In particular the way to handle the important sensitivity analysis differs from
system to system. There are more or less two rather general ways to INPUT a
linear programming model. These are the so-called LP-format and the
MPS-format. They will be described below.
Student version of SIMPLEX and of PC-PROG have been installed on the LBS-aio
computer network. However they lack good documentation, and are not so easy to
use. Moreover they cannot handle real-life size LP-problems.
Another PC-product available on campus is LINDO. The student version is
downloadable from the EUT application server. This LINDO Solver Suite
contains the LINDO LP/ILP-solver, as well as a modelling language LINGO, and a
spreadsheet interface What's Best. It is well documented with a lot of
examples and help-files.
Finally one may use the package CPLEX. This is state-of-the-art LP-software for
which the size of problems to work with is merely limited by the computer
capacity. A drawback is that the avaiblable version is licensed only on
workstations in the Department of Mathematics and Computing Science.
There exist PC-versions of CPLEX of course. In order to work with the CPLEX
software in the Mathematics Department one may send email to 2s720@win.tue.nl.
This is a program that interprets the body of the email message as input to CPLEX.
The LP-model is processed and the solution is sent back to the sender. A
disadvantage is that the sender has no real control over the solution process.
An LP-problem that is not perfectly stated may yield a meaningless email reply
by our program. This construction is only intended for on-campus use, and for
educational purposes only.
The email message for 2s720@win.tue.nl should only contain an LP-model, written
in the LP-format required by CPLEX, in its BODY. NO attachments are to be used.
It is wise to add a comment in the email's subject-line so as to recognize the
response by 2s720@win.tue.nl.
Some email programmes - like the one under GroupWise - can not handle message
with large texts in the body (up to 32 KiloBytes). Select a more flexible mail
program if this problem occurs.
MPS-format
The MPS-matrix fromat (MPS = Mathematical Programming Structure) is a structured way
to store the relevant data of a mathamtical programming problem. The format has remained
from the punch-card era. Nowadays, one punch card translates to one line of input,
using at most 80 positions. In general, on each line, one distinguishes between
SIX fields:
field ONE (indicactor) covers columns 1 to 4, field TWO (name) covers 5 to 12, field THREE (name) covers 15 to 22,
field FOUR (value) covers columns 25 to 36,
field FIVE (name) covers columns 40 to 47,
field SIX (value) covers columns 50 to 61.

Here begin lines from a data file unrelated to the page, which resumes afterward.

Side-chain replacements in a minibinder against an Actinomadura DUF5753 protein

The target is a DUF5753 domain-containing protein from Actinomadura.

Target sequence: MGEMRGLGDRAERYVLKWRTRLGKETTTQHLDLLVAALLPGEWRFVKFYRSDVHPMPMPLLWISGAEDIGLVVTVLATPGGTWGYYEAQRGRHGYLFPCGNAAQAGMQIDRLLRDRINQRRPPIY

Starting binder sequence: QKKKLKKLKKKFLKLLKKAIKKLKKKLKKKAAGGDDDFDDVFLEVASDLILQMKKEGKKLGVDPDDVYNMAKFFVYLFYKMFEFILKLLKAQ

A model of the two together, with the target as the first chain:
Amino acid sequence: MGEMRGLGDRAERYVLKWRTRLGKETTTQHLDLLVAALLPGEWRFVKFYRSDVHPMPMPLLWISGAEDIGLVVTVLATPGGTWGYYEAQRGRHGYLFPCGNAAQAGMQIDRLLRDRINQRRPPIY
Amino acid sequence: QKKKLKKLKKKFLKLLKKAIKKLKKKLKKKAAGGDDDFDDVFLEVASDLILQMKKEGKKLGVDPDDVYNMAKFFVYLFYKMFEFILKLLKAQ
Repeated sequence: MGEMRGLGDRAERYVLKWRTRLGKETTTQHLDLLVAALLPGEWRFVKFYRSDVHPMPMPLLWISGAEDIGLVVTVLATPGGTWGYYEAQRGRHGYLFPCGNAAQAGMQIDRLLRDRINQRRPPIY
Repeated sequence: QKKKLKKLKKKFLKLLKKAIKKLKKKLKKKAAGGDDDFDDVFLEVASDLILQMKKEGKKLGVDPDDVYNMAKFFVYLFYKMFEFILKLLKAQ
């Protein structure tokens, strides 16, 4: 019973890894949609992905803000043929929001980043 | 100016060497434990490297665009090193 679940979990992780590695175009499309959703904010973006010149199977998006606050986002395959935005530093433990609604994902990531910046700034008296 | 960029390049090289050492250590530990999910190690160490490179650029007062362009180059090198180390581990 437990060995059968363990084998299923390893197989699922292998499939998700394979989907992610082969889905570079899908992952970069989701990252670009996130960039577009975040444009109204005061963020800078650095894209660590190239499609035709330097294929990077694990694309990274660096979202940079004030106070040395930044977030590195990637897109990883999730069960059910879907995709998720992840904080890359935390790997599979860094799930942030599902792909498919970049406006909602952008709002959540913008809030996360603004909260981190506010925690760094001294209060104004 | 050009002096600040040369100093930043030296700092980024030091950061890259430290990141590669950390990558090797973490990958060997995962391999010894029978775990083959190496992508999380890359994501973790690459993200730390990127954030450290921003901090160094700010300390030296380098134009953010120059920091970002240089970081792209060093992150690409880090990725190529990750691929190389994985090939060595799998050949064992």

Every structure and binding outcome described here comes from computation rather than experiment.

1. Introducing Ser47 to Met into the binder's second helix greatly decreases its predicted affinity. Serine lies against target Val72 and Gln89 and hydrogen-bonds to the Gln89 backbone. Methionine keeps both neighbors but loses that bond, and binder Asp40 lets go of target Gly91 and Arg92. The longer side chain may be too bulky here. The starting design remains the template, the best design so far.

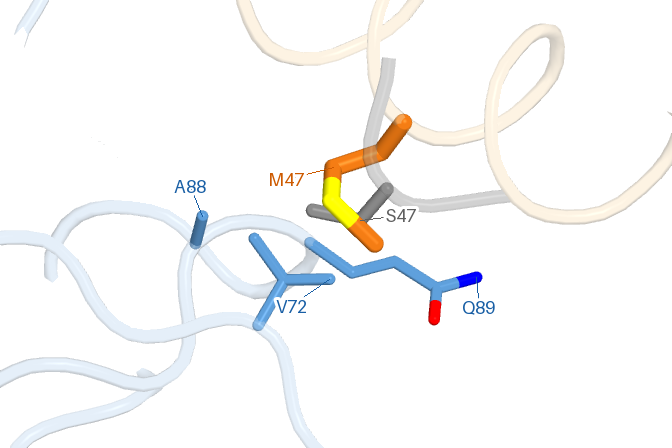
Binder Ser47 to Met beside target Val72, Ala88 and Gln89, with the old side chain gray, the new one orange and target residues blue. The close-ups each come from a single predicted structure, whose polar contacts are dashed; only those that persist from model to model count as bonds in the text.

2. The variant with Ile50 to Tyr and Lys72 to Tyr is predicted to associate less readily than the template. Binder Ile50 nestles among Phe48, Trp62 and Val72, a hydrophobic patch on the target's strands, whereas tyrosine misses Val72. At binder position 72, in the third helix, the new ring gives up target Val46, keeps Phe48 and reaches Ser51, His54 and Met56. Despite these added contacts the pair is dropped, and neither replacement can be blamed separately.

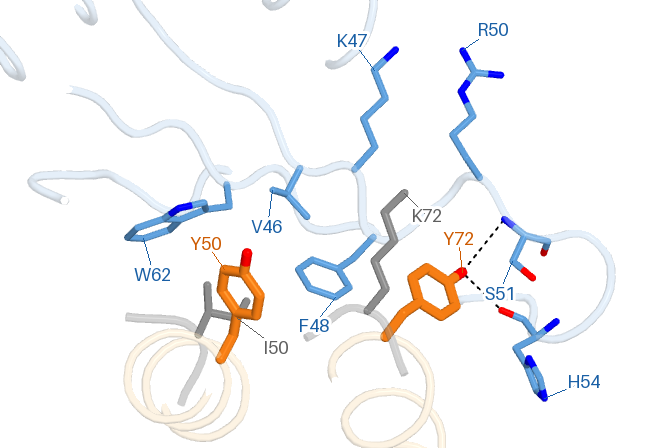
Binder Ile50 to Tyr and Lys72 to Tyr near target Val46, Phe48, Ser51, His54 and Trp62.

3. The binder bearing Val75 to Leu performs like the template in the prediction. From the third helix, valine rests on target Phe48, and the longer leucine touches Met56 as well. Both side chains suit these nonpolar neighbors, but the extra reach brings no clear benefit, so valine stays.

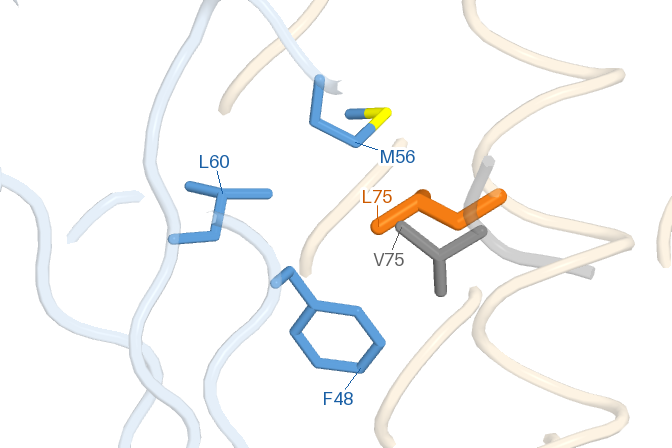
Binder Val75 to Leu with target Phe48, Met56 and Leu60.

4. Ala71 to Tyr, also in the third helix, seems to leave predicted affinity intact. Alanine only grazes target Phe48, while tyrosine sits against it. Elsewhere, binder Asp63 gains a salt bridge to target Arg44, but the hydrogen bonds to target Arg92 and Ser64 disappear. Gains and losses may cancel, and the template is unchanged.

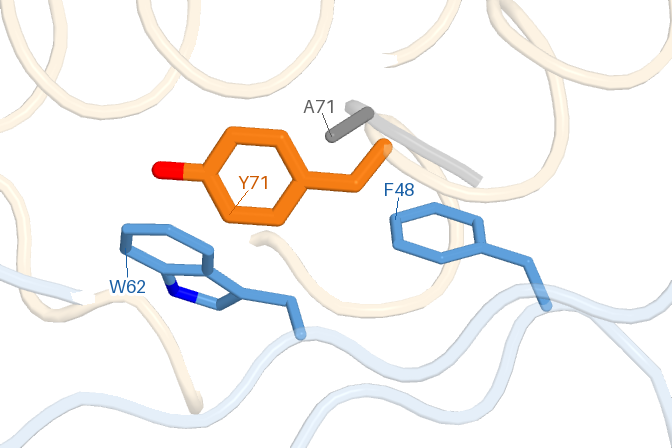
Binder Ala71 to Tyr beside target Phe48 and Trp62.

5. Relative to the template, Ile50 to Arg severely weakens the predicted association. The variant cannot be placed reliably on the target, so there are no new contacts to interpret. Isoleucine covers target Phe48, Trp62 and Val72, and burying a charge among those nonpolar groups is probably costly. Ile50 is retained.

Below the MPS-format is described with comment between brackets.
The MPS file consists of several SECTIONS, which, if present, appears in the following order.
Section 1: the namecard.
The first line consists of the word NAME, possibly followed by the problemname.
Format: column 1-4 NAME
15-22 problemname
Section 2: the rows.
Here all rows are given a name and a type: a restriction has type G, L, or E;
other rows like the objective are of neutral type N. One may have sevral rows
of neutral type (for purposes of sensitivity analysis for instance). In the
optimization phase the first neutral rows is considered to be the objective.
Format:
first line: column 1 - 4 ROWS
other lines: column 1 space
2 of 3 N (neutral, no restriction)
G (restriction >=, greater than or equal to)

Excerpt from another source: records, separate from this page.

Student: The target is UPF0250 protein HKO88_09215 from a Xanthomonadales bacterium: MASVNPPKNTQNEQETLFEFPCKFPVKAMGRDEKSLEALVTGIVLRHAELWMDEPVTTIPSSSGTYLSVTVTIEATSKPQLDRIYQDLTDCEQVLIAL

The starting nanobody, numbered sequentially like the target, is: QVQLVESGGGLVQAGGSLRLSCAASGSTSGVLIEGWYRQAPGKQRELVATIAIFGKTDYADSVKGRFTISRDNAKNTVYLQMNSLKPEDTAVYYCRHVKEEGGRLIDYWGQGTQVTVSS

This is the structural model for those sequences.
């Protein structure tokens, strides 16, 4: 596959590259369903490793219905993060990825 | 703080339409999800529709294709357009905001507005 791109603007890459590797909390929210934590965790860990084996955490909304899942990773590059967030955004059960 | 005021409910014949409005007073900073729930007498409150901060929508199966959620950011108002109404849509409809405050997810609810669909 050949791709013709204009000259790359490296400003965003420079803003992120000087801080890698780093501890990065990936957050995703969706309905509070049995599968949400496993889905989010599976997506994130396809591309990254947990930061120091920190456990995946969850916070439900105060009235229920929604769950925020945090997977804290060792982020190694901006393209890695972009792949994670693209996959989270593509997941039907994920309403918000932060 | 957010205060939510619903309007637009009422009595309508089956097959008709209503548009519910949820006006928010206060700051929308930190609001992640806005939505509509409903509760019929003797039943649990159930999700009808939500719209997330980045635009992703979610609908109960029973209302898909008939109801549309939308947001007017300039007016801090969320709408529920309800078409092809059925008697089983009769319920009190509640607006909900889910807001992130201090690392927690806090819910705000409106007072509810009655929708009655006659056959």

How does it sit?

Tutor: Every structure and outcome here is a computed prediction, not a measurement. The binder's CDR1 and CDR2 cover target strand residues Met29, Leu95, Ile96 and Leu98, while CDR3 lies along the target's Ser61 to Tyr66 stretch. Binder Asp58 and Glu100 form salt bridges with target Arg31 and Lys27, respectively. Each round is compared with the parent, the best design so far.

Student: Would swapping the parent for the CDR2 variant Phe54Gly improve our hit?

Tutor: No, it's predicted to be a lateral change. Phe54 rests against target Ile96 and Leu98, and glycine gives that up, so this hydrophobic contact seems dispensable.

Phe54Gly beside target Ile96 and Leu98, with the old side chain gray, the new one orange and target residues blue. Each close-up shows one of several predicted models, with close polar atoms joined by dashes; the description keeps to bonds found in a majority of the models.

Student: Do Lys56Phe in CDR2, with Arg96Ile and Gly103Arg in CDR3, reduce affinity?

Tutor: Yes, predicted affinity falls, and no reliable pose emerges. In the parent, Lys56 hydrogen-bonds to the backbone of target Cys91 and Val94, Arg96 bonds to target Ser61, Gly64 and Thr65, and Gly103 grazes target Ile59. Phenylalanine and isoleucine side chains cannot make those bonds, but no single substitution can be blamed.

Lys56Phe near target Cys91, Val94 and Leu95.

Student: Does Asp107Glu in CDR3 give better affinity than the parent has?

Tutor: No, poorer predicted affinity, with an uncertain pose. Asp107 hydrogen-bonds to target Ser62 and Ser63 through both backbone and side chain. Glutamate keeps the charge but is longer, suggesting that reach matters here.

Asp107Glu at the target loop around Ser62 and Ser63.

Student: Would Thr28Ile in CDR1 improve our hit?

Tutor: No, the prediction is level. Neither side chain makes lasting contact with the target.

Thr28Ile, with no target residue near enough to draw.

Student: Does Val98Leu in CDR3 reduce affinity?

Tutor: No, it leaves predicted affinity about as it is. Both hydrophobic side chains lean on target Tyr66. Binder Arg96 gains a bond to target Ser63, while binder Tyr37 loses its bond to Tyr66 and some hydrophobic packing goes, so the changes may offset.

L (restriction <=, smaller than or equal to)
E (restriction =, equal to)
4 space
5 - 12 name of row
Section 3: the columns.
Here all columns (variables) are mentioned. Furthermore, for each variable the
non-zero entries in the constraint matrix are mentioned. There is room for two
non-zero entries in each MPS-matrix line. The non-zero entry is identified by
the name of the row in which it appears, and the value it has.
Format:
first line: column 1 - 7 COLUMNS
other lines: column 1 - 4 spaces
5 - 12 column name
15 - 22 row name
25 - 36 value matrix coefficient
40 - 47 row name (refers to same variable)
50 - 61 value matrix coefficient (refers to same variable)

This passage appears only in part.